The U.S. Air Force’s super-secretive X-37B space plane returned to Earth on October 27 after spending a record 780 days in orbit. This is the fifth mission for the miniature space shuttle, beating its previous orbital marathon record by 62 days. But despite the two craft that make up the Air Force’s shuttle fleet having spent nearly eight years combined traveling through space, we still know extremely little about what top-secret missions these spacecraft were carrying out.
“With a successful landing today, the X-37B completed its longest flight to date and successfully completed all mission objectives,” according to Randy Walden, Air Force Rapid Capabilities Office director. “This mission successfully hosted Air Force Research Laboratory experiments, among others, as well as providing a ride for small satellites.”

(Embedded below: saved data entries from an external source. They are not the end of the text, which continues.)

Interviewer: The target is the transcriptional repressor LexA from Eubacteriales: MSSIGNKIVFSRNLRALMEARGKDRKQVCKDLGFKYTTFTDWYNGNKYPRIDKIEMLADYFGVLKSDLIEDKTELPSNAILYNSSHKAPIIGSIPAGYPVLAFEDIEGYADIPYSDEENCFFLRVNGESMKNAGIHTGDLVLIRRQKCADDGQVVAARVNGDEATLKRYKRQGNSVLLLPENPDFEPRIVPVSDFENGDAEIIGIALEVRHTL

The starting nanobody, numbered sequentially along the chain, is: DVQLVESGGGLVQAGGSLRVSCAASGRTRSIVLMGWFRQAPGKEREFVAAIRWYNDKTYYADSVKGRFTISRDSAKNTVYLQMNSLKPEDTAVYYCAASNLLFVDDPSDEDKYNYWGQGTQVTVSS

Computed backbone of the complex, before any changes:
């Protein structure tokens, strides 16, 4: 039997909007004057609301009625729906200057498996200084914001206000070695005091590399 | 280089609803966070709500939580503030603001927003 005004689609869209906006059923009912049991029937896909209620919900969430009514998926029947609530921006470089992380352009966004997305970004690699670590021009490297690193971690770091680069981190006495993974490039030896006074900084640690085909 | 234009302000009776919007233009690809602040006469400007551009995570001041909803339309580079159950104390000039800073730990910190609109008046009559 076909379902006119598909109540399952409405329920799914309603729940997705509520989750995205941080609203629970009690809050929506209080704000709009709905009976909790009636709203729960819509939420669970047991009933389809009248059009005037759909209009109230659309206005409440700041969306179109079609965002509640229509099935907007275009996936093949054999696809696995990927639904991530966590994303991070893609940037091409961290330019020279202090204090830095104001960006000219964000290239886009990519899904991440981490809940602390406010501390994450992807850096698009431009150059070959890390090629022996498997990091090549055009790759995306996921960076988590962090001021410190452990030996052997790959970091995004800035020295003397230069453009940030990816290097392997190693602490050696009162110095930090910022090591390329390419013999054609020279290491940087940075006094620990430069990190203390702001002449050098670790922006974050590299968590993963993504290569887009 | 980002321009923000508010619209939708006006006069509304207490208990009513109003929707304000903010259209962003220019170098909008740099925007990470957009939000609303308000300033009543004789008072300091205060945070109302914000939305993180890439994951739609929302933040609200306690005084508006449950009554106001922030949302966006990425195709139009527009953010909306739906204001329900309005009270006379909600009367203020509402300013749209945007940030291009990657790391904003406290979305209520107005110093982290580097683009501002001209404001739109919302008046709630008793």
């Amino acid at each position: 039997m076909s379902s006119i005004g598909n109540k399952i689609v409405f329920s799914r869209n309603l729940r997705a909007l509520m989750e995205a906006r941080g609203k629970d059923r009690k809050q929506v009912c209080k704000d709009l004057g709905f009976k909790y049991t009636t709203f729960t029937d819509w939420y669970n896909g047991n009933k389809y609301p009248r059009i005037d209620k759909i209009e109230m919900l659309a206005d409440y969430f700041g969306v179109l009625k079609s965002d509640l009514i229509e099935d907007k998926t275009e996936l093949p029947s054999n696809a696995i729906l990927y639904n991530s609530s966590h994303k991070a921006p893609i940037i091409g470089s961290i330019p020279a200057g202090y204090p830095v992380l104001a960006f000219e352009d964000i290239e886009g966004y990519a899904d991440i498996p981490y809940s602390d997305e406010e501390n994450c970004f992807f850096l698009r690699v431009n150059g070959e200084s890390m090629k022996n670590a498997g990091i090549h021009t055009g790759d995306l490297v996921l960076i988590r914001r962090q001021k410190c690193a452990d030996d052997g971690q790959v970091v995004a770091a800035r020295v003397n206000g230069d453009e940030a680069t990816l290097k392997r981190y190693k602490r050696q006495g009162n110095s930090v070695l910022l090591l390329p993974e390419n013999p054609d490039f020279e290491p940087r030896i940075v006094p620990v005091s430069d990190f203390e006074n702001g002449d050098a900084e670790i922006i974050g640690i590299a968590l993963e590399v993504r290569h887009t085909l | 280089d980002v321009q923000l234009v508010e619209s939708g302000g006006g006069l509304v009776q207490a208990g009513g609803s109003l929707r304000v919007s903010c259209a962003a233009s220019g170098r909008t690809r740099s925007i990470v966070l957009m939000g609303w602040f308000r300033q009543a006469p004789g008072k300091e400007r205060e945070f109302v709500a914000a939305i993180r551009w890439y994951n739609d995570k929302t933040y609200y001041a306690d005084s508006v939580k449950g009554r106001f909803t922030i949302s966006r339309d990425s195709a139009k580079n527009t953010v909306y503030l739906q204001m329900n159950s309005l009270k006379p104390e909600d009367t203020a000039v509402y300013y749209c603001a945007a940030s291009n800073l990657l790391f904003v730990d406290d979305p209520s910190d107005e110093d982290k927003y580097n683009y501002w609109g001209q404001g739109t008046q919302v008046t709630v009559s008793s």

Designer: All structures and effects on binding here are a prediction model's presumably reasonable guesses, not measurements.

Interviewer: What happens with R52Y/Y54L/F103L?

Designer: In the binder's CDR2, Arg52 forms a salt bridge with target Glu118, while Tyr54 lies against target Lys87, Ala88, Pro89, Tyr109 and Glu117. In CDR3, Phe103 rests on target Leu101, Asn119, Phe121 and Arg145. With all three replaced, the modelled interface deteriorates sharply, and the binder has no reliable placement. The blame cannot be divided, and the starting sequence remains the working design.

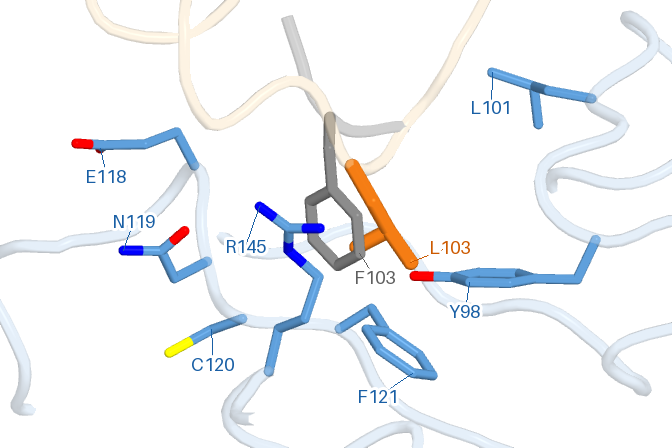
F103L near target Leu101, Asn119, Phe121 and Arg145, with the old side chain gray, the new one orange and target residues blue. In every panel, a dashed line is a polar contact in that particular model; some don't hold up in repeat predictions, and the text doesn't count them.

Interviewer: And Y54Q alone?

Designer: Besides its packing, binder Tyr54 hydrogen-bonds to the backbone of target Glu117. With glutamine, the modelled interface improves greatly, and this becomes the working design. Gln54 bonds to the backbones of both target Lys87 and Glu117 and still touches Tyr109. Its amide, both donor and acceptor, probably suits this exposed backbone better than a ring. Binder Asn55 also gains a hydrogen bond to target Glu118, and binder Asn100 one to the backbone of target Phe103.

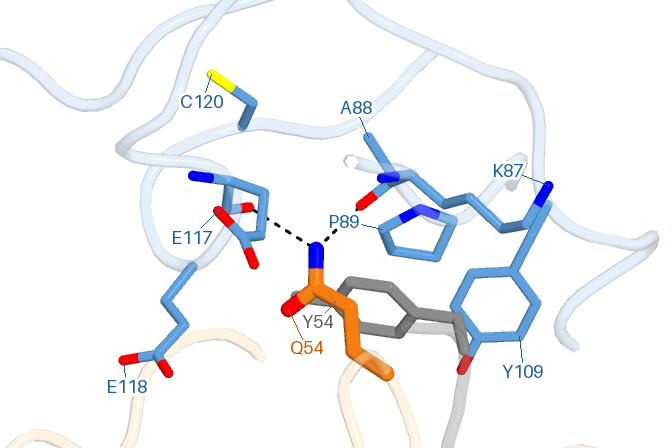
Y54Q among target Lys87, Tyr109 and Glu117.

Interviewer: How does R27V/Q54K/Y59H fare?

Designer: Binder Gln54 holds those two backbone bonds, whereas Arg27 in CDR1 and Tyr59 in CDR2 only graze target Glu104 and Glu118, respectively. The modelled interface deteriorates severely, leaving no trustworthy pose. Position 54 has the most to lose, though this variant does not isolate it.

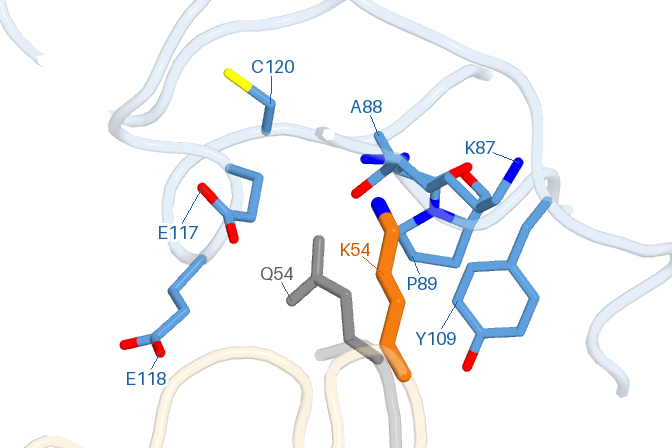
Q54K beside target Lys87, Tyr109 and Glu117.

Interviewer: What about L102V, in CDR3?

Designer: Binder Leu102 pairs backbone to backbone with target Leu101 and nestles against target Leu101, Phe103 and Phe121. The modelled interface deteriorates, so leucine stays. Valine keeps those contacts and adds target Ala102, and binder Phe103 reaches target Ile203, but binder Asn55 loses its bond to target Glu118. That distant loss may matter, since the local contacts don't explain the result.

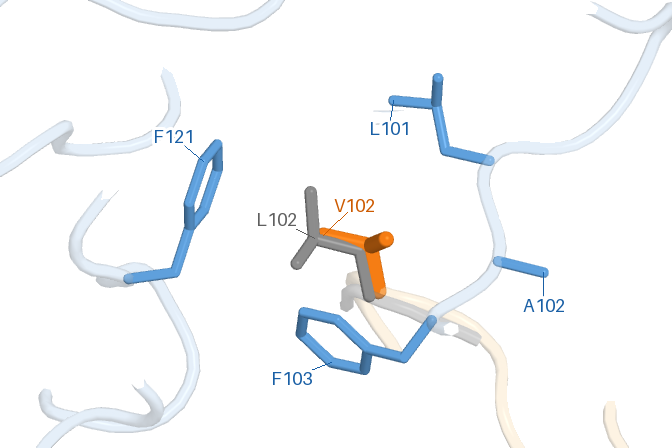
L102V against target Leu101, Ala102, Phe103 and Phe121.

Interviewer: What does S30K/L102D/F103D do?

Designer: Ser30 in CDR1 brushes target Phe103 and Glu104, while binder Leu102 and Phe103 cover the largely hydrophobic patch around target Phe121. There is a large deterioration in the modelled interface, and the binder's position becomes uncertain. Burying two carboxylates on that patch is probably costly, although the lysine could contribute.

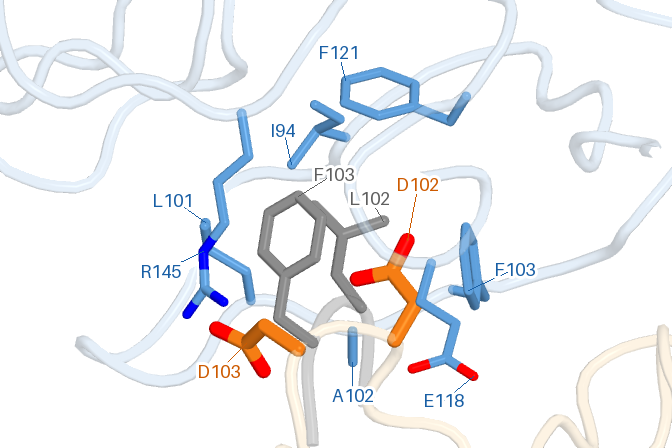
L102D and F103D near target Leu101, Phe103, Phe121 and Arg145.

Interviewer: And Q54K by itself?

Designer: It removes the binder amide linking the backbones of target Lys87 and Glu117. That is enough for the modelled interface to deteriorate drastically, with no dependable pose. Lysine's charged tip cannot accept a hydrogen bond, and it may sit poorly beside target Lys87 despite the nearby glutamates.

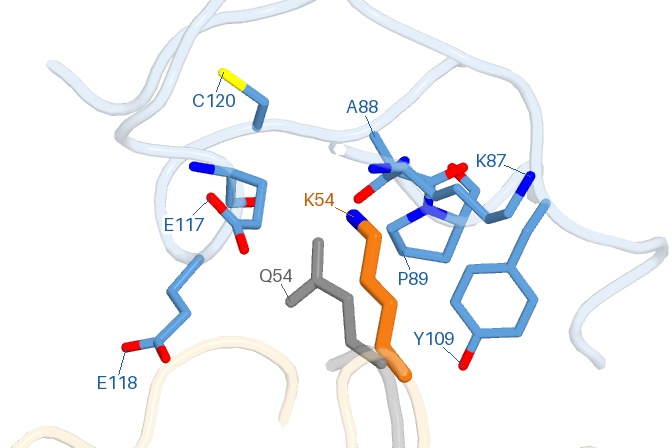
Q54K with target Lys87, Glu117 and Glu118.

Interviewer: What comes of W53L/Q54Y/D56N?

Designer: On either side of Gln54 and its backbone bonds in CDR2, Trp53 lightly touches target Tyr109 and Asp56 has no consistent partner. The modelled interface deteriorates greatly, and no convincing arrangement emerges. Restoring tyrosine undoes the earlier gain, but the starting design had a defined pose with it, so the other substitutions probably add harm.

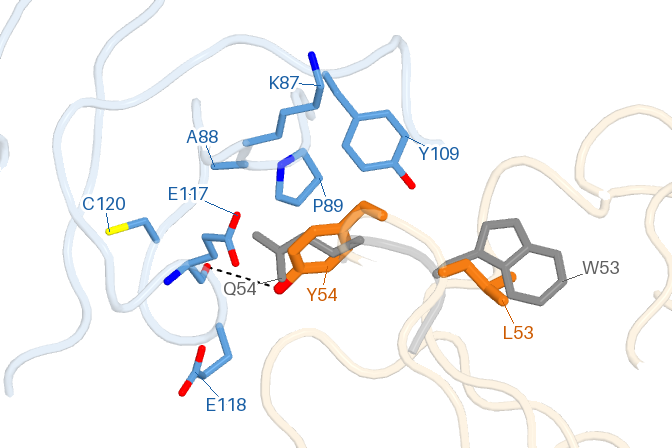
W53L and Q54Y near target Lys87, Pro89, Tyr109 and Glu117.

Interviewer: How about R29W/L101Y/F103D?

What we do know is that the X-37B that recently returned to Earth launched from Kennedy Space Center Launch Complex 39A on September 7, 2017, aboard a SpaceX Falcon 9 rocket (the first four missions were launched on Atlas V rockets), and was accompanied by a number of smaller satellites into orbit.
The X-37B was inserted into a highly-inclined, 54.5-degree orbit, carrying it further from the equator than it had been on previous missions. On April 19, 2018, it also used its onboard propulsion system to lower its orbit from about 220 miles (355 kilometers) high down to 196 miles (316 kilometers), causing it to change the repeat of its ground track–the path on the surface of the Earth directly below a satellite–from two days to five.
The only experiment aboard that was disclosed by the USAF was the Advanced Structurally Embedded Thermal Spreader II (ASETS-II), an oscillating heat pipe that reportedly can expel 45 times more heat than a copper heat sink. Otherwise, any other experiments that were carried by the X-37B remained extremely hush-hush. The Air Force hasn’t even disclosed which of the two X-37B craft were sent on this mission.
“The X-37B continues to demonstrate the importance of a reusable spaceplane,” said Secretary of the Air Force Barbara Barrett. “Each successive mission advances our nation’s space capabilities.”
In 2017, the non-profit group Secure World Foundation, who promotes the peaceful exploration of space, says that the heavily-classified nature of the X-37B’s mission suggests that intelligence-related hardware might be installed on board.
While the X-37B would be nearly useless as a space-based weapons platform for attacking targets on the ground, it could easily carry surveillance or reconnaissance equipment, or be used as a platform for the development of potential anti-satellite technologies.